- **YOUR INSTRUCTIONS**:
Where a line holds the word "factor", copy it from the records.

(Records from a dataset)
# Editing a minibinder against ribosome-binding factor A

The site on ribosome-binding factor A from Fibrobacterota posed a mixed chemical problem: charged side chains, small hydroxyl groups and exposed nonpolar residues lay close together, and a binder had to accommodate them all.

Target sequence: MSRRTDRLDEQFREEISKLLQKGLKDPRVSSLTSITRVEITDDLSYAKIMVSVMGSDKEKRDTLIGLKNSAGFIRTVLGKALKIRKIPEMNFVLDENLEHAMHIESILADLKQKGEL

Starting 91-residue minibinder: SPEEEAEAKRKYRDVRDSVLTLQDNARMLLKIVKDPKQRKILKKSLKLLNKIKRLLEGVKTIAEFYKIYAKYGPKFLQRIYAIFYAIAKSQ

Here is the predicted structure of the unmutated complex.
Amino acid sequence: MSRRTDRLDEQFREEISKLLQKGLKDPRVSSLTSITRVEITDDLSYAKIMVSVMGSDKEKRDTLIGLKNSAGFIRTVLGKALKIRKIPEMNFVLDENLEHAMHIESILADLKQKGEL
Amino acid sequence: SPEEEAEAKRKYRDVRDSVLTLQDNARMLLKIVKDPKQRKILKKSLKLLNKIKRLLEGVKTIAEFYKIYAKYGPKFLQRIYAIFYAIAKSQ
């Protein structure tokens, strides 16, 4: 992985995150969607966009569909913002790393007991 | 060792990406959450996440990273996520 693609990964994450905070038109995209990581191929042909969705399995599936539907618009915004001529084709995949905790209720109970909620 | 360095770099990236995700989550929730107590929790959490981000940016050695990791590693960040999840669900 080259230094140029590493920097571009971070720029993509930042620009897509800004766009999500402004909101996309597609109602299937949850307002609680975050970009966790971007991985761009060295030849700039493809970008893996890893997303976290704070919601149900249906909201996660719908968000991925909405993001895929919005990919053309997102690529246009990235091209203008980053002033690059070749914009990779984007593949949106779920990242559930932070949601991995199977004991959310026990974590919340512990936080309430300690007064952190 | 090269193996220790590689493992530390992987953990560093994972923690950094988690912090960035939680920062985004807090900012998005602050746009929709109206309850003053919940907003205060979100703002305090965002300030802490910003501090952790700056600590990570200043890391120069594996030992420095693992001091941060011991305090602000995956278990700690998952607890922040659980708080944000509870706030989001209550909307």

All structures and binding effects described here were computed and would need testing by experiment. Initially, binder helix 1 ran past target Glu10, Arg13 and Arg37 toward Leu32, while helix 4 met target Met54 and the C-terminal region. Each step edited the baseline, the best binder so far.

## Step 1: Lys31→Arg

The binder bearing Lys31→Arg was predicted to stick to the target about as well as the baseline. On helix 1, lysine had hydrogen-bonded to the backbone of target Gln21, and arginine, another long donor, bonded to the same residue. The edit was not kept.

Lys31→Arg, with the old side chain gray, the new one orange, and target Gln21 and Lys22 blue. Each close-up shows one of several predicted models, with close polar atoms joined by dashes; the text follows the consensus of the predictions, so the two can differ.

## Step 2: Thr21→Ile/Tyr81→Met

- **OUTPUT**:
# Editing a minibinder against ribosome-binding factor A
The site on ribosome-binding factor A from Fibrobacterota posed a mixed chemical problem: charged side chains, small hydroxyl groups and exposed nonpolar residues lay close together, and a binder had to accommodate them all.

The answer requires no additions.